We generalize the formalism of local wave activity of quasi-geostrophic potential vorticity to water vapor, defined as LWA-V, and derive the LWA-V budget equation. LWA-V measures the waviness of moisture contours from the hypothetical zonal symmetry in the eddy-free atmosphere. It delineates well the northward moisture intrusion and the filamentary feature of AR events. In climatology, the LWA-V budget is maintained by the LWA-V tendency due to moisture flux convergence, as the local gain, and the LWA-V tendency due to precipitation and evaporation, as the net loss. Compared with the traditional moisture budget, the climatological LWA-V and LWA-V budget terms are more consistent in structure and are able to delineate the climatological AR. Moisture flux convergence is the dominant process for the intensification and movement of the LWA-V center associated with the AR event while the combination effect of evaporation and precipitation is mainly a sink of LWA-V during the entire life cycle of the AR, which is consistent with traditional moisture budget analysis. Furthermore, utilizing the Lagrangian aspect of LWA-V, we demonstrate, in a quantitative way, that the original latitudes of the largest precipitable water of the AR event are in the tropical region, much larger than the climatological mean value.

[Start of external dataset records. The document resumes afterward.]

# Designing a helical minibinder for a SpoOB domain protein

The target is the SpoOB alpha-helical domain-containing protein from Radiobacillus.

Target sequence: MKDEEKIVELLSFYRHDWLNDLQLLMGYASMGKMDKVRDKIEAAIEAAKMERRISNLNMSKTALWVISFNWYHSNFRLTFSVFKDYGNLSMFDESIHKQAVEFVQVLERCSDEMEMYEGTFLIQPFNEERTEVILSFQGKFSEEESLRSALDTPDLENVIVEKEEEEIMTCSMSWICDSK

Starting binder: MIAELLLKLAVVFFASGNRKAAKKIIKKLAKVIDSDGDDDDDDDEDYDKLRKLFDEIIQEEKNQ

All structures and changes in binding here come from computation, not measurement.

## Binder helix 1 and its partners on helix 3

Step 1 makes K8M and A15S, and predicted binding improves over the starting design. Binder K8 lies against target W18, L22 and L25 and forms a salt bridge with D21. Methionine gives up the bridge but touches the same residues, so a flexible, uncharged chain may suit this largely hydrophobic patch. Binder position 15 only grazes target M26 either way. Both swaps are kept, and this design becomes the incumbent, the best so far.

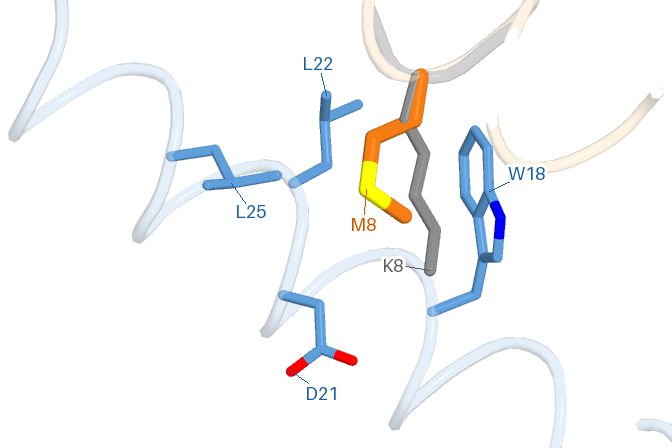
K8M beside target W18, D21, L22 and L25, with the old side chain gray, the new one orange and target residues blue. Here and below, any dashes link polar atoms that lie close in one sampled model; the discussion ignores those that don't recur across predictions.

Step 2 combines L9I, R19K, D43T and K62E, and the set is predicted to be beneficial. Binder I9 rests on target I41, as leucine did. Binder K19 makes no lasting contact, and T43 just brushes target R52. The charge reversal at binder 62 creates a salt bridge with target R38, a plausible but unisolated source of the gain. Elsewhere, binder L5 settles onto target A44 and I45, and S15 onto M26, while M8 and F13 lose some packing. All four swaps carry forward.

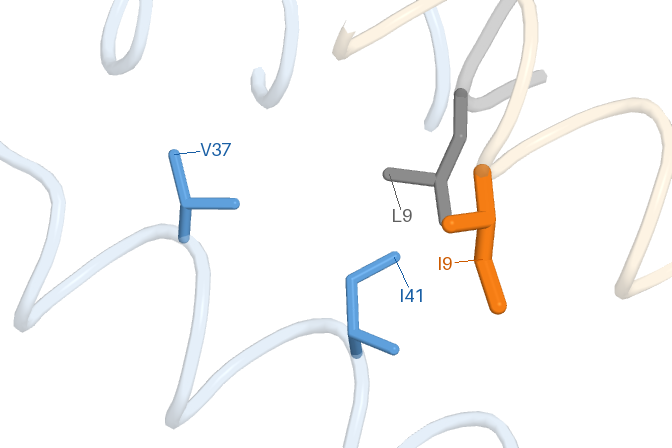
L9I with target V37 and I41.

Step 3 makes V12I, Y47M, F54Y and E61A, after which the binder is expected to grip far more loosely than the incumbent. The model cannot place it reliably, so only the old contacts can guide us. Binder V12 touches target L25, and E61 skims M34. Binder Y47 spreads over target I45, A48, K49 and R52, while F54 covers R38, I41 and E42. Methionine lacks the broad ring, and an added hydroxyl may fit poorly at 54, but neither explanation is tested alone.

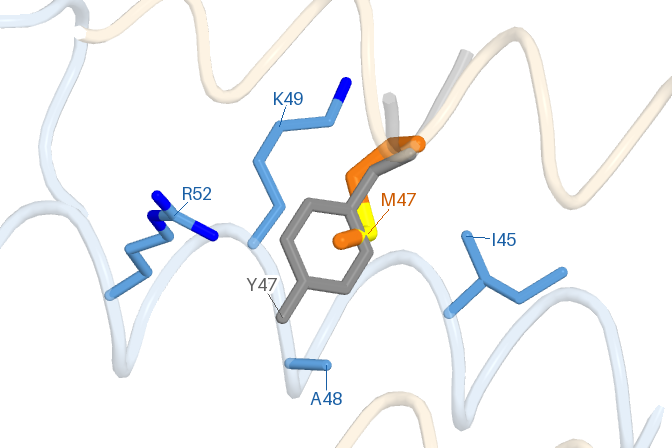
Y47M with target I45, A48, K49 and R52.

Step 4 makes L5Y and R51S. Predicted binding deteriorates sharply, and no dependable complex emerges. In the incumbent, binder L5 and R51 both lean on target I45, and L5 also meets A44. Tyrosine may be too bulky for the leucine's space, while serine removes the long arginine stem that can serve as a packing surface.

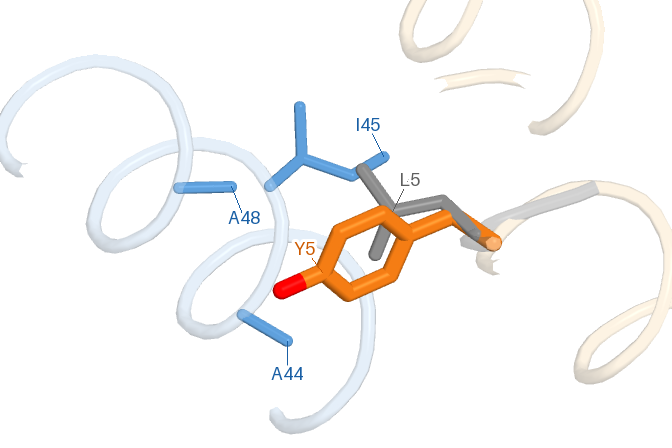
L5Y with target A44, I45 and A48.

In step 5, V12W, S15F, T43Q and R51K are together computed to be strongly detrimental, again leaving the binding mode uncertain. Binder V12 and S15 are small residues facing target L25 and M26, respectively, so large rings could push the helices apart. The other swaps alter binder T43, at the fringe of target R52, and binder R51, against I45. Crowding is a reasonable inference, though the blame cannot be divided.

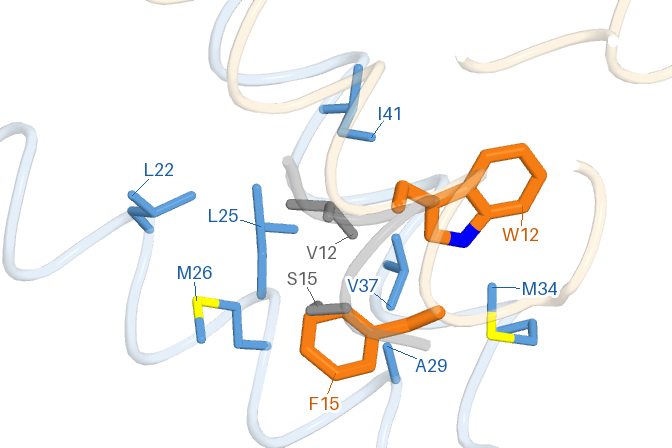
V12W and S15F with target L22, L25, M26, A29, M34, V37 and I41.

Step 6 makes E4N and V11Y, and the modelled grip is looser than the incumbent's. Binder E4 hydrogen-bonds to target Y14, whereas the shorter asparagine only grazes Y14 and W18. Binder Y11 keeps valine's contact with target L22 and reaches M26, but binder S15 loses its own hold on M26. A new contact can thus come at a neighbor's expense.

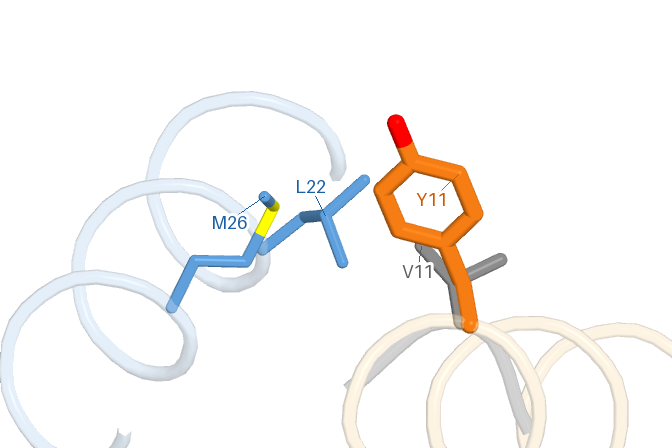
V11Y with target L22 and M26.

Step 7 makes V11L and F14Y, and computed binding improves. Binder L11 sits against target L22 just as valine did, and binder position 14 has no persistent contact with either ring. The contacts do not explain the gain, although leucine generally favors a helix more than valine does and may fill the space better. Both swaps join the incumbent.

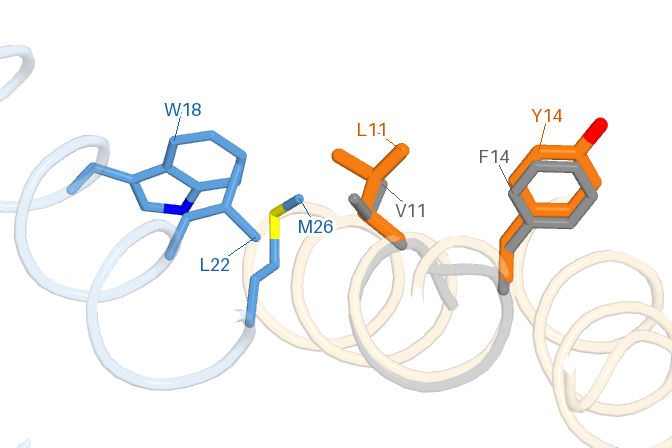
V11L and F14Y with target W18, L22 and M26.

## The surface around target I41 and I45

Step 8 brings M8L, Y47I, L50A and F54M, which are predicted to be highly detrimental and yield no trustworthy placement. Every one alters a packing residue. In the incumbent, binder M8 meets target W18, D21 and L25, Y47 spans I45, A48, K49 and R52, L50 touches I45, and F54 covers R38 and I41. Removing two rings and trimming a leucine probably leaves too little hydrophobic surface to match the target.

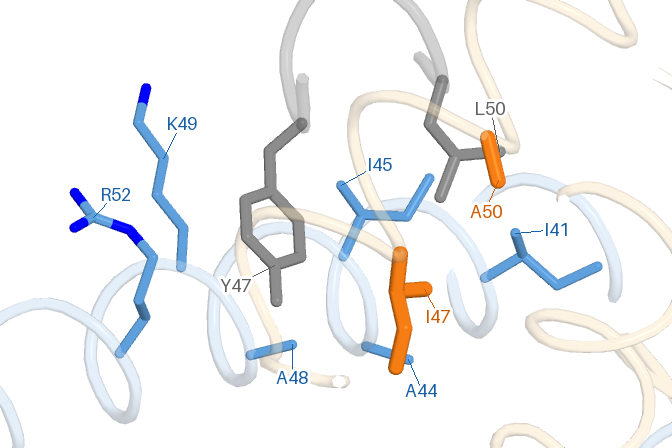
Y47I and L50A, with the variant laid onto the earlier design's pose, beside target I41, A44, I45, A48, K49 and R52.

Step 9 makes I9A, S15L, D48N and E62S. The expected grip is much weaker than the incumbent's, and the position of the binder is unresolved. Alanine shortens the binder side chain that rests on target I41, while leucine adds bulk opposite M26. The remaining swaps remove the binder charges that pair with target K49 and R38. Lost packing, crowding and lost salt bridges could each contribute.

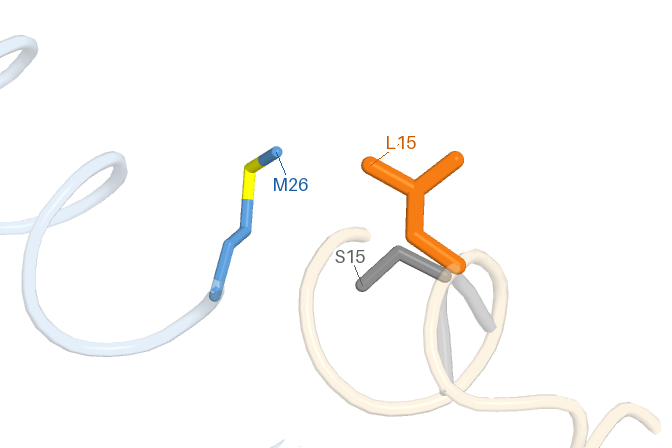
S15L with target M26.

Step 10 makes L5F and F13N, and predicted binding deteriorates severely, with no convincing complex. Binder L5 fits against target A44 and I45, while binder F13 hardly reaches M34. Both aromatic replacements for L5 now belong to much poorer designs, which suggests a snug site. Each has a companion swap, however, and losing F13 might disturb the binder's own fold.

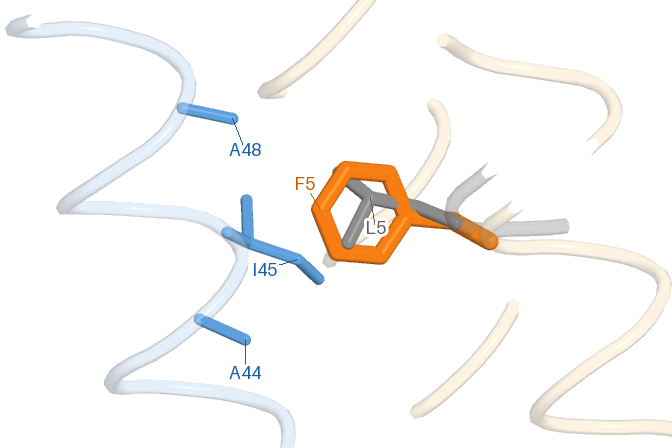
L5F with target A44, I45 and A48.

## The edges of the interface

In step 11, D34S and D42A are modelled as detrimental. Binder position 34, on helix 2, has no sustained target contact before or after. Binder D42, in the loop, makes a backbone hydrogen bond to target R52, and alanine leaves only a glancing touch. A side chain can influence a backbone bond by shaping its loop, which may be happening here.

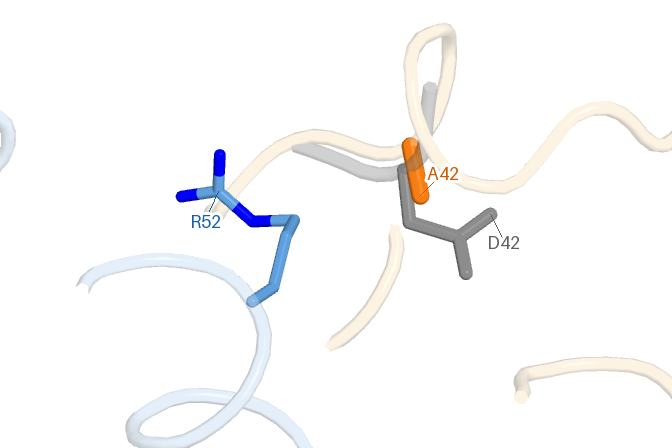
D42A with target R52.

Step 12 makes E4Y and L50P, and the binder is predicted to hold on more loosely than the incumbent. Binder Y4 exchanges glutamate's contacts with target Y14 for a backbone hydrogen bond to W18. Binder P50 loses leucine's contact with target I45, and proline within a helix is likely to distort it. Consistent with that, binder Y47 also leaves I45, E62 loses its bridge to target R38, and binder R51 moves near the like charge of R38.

d. Predictability of El Niño with the Conditional Nonlinear Optimal Perturbation (CNOP) Approach

The conditional nonlinear optimal perturbation (CNOP) approach is developed to find the optimal initial perturbation or parameter perturbation of a model, or the optimal combined mode of initial perturbations and model parameter perturbations, within given constrains. Mathematically, it solves a nonlinear constrained maximization problem by introducing Lagrangian multipliers to the first-order variational of the objective function. The CNOP of initial perturbations is a natural generalization of linear singular vector to nonlinear regime and has been used in stability, sensitivity, and predictability studies. The optimal mode will have the largest nonlinear evolution at a prediction time, and thus provide an estimation of the upper bound of the predictability limit. CNOP can also be used to determine the relative roles of initial errors and parameter errors in model prediction errors of various weather and climate events, such as Typhoon, ENSO, and ocean’s thermocline circulations. For example, we find that the parameter errors play only a trivial role in the occurrence of “spring predictability barrier” for El Niño events, indicating that the forecast skill of ENSO could be greatly increased by improving the initialization of the forecast model. In another work, we demonstrate that, with the Zebiak-Cane model, the CNOP-type precursors are highly likely to evolve into El Niño events and tend to exhibit the peak-phase locking of El Niño at the correct time (i.e., end of the year). Furthermore, by contrasting to the evolution of El Niño events from the same CNOP-type precursors in the linearized Zebiak-Cane model, we reveal that nonlinearities (e.g., nonlinear temperature advections, as well as the induced anomalous SST differences and westerlies) play a crucial role in leading El Niño events to peak at the end of the year.